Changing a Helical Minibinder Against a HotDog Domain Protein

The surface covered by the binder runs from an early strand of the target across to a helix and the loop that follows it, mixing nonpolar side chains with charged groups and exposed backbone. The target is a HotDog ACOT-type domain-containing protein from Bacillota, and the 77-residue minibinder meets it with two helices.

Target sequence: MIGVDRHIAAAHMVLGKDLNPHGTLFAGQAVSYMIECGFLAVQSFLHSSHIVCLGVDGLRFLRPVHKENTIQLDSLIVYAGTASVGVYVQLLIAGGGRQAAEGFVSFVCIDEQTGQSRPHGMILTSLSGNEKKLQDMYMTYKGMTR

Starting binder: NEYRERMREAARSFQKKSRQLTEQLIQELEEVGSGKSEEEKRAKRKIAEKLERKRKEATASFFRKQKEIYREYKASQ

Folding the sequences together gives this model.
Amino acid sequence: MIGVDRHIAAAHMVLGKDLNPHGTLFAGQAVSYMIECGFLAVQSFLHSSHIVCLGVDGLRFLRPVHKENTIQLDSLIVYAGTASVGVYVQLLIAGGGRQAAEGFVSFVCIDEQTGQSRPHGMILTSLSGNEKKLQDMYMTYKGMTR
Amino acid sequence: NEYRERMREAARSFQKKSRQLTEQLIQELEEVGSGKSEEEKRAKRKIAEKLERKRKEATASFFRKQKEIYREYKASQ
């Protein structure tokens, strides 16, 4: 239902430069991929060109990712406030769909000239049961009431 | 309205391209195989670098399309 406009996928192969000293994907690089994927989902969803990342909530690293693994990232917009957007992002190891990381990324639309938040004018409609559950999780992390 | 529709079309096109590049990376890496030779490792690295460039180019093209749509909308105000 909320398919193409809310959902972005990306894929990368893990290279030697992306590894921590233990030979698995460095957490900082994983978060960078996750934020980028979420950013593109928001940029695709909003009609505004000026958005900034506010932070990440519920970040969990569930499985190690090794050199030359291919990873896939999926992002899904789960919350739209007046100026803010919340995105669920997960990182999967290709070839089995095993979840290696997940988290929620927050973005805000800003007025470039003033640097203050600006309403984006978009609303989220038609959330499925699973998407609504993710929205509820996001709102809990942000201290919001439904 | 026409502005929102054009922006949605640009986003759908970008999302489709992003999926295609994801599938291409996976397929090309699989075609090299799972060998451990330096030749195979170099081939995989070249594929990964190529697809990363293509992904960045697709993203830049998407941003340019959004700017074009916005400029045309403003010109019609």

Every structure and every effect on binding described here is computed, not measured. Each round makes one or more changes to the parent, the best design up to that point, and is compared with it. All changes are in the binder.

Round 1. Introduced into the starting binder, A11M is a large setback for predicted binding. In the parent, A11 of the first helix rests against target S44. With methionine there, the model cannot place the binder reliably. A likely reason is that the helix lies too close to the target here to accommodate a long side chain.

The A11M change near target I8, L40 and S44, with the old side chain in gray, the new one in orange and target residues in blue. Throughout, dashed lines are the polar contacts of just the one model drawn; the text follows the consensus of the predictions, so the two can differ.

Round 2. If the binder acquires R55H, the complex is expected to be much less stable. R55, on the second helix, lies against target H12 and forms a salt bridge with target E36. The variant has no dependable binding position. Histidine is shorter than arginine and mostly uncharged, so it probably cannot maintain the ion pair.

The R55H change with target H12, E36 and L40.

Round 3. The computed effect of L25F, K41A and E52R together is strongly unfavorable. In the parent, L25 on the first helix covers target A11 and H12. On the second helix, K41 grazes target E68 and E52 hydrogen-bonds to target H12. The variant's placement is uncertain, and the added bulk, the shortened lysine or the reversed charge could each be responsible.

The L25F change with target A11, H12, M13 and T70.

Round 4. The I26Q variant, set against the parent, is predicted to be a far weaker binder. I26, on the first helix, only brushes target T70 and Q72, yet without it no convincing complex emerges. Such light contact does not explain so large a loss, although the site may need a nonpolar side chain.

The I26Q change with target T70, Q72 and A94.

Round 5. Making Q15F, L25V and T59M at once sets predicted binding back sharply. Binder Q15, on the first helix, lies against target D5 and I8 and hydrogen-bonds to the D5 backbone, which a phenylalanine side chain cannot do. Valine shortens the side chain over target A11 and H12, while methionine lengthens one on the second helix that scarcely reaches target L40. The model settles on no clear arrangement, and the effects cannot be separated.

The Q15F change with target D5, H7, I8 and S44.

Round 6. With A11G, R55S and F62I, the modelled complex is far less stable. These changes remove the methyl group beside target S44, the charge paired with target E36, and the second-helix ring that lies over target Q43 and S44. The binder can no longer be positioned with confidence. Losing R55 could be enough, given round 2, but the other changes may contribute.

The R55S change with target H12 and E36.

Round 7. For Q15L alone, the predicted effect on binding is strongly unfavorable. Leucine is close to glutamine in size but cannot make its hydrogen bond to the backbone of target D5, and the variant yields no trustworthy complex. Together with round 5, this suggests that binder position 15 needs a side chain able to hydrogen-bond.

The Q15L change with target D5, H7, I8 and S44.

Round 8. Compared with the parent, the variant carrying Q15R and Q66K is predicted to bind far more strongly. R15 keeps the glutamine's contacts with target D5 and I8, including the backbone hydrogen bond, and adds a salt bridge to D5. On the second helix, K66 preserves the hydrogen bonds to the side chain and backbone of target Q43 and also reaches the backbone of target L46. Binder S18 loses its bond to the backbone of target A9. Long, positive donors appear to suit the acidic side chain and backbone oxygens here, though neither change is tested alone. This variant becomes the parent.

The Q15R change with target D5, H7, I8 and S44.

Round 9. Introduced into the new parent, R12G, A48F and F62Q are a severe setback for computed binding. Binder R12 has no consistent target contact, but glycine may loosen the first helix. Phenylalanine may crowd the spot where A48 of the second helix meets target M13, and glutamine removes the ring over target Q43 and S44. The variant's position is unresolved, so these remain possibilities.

..........

● **What the task asks**
Retype all of the lines shown above, keeping each one exact.

● **Written solution**
Changing a Helical Minibinder Against a HotDog Domain Protein

The surface covered by the binder runs from an early strand of the target across to a helix and the loop that follows it, mixing nonpolar side chains with charged groups and exposed backbone. The target is a HotDog ACOT-type domain-containing protein from Bacillota, and the 77-residue minibinder meets it with two helices.

Target sequence: MIGVDRHIAAAHMVLGKDLNPHGTLFAGQAVSYMIECGFLAVQSFLHSSHIVCLGVDGLRFLRPVHKENTIQLDSLIVYAGTASVGVYVQLLIAGGGRQAAEGFVSFVCIDEQTGQSRPHGMILTSLSGNEKKLQDMYMTYKGMTR

Starting binder: NEYRERMREAARSFQKKSRQLTEQLIQELEEVGSGKSEEEKRAKRKIAEKLERKRKEATASFFRKQKEIYREYKASQ

Folding the sequences together gives this model.
Amino acid sequence: MIGVDRHIAAAHMVLGKDLNPHGTLFAGQAVSYMIECGFLAVQSFLHSSHIVCLGVDGLRFLRPVHKENTIQLDSLIVYAGTASVGVYVQLLIAGGGRQAAEGFVSFVCIDEQTGQSRPHGMILTSLSGNEKKLQDMYMTYKGMTR
Amino acid sequence: NEYRERMREAARSFQKKSRQLTEQLIQELEEVGSGKSEEEKRAKRKIAEKLERKRKEATASFFRKQKEIYREYKASQ
């Protein structure tokens, strides 16, 4: 239902430069991929060109990712406030769909000239049961009431 | 309205391209195989670098399309 406009996928192969000293994907690089994927989902969803990342909530690293693994990232917009957007992002190891990381990324639309938040004018409609559950999780992390 | 529709079309096109590049990376890496030779490792690295460039180019093209749509909308105000 909320398919193409809310959902972005990306894929990368893990290279030697992306590894921590233990030979698995460095957490900082994983978060960078996750934020980028979420950013593109928001940029695709909003009609505004000026958005900034506010932070990440519920970040969990569930499985190690090794050199030359291919990873896939999926992002899904789960919350739209007046100026803010919340995105669920997960990182999967290709070839089995095993979840290696997940988290929620927050973005805000800003007025470039003033640097203050600006309403984006978009609303989220038609959330499925699973998407609504993710929205509820996001709102809990942000201290919001439904 | 026409502005929102054009922006949605640009986003759908970008999302489709992003999926295609994801599938291409996976397929090309699989075609090299799972060998451990330096030749195979170099081939995989070249594929990964190529697809990363293509992904960045697709993203830049998407941003340019959004700017074009916005400029045309403003010109019609």

Every structure and every effect on binding described here is computed, not measured. Each round makes one or more changes to the parent, the best design up to that point, and is compared with it. All changes are in the binder.

Round 1. Introduced into the starting binder, A11M is a large setback for predicted binding. In the parent, A11 of the first helix rests against target S44. With methionine there, the model cannot place the binder reliably. A likely reason is that the helix lies too close to the target here to accommodate a long side chain.

The A11M change near target I8, L40 and S44, with the old side chain in gray, the new one in orange and target residues in blue. Throughout, dashed lines are the polar contacts of just the one model drawn; the text follows the consensus of the predictions, so the two can differ.

Round 2. If the binder acquires R55H, the complex is expected to be much less stable. R55, on the second helix, lies against target H12 and forms a salt bridge with target E36. The variant has no dependable binding position. Histidine is shorter than arginine and mostly uncharged, so it probably cannot maintain the ion pair.

The R55H change with target H12, E36 and L40.

Round 3. The computed effect of L25F, K41A and E52R together is strongly unfavorable. In the parent, L25 on the first helix covers target A11 and H12. On the second helix, K41 grazes target E68 and E52 hydrogen-bonds to target H12. The variant's placement is uncertain, and the added bulk, the shortened lysine or the reversed charge could each be responsible.

The L25F change with target A11, H12, M13 and T70.

Round 4. The I26Q variant, set against the parent, is predicted to be a far weaker binder. I26, on the first helix, only brushes target T70 and Q72, yet without it no convincing complex emerges. Such light contact does not explain so large a loss, although the site may need a nonpolar side chain.

The I26Q change with target T70, Q72 and A94.

Round 5. Making Q15F, L25V and T59M at once sets predicted binding back sharply. Binder Q15, on the first helix, lies against target D5 and I8 and hydrogen-bonds to the D5 backbone, which a phenylalanine side chain cannot do. Valine shortens the side chain over target A11 and H12, while methionine lengthens one on the second helix that scarcely reaches target L40. The model settles on no clear arrangement, and the effects cannot be separated.

The Q15F change with target D5, H7, I8 and S44.

Round 6. With A11G, R55S and F62I, the modelled complex is far less stable. These changes remove the methyl group beside target S44, the charge paired with target E36, and the second-helix ring that lies over target Q43 and S44. The binder can no longer be positioned with confidence. Losing R55 could be enough, given round 2, but the other changes may contribute.

The R55S change with target H12 and E36.

Round 7. For Q15L alone, the predicted effect on binding is strongly unfavorable. Leucine is close to glutamine in size but cannot make its hydrogen bond to the backbone of target D5, and the variant yields no trustworthy complex. Together with round 5, this suggests that binder position 15 needs a side chain able to hydrogen-bond.

The Q15L change with target D5, H7, I8 and S44.

Round 8. Compared with the parent, the variant carrying Q15R and Q66K is predicted to bind far more strongly. R15 keeps the glutamine's contacts with target D5 and I8, including the backbone hydrogen bond, and adds a salt bridge to D5. On the second helix, K66 preserves the hydrogen bonds to the side chain and backbone of target Q43 and also reaches the backbone of target L46. Binder S18 loses its bond to the backbone of target A9. Long, positive donors appear to suit the acidic side chain and backbone oxygens here, though neither change is tested alone. This variant becomes the parent.

The Q15R change with target D5, H7, I8 and S44.

Round 9. Introduced into the new parent, R12G, A48F and F62Q are a severe setback for computed binding. Binder R12 has no consistent target contact, but glycine may loosen the first helix. Phenylalanine may crowd the spot where A48 of the second helix meets target M13, and glutamine removes the ring over target Q43 and S44. The variant's position is unresolved, so these remain possibilities.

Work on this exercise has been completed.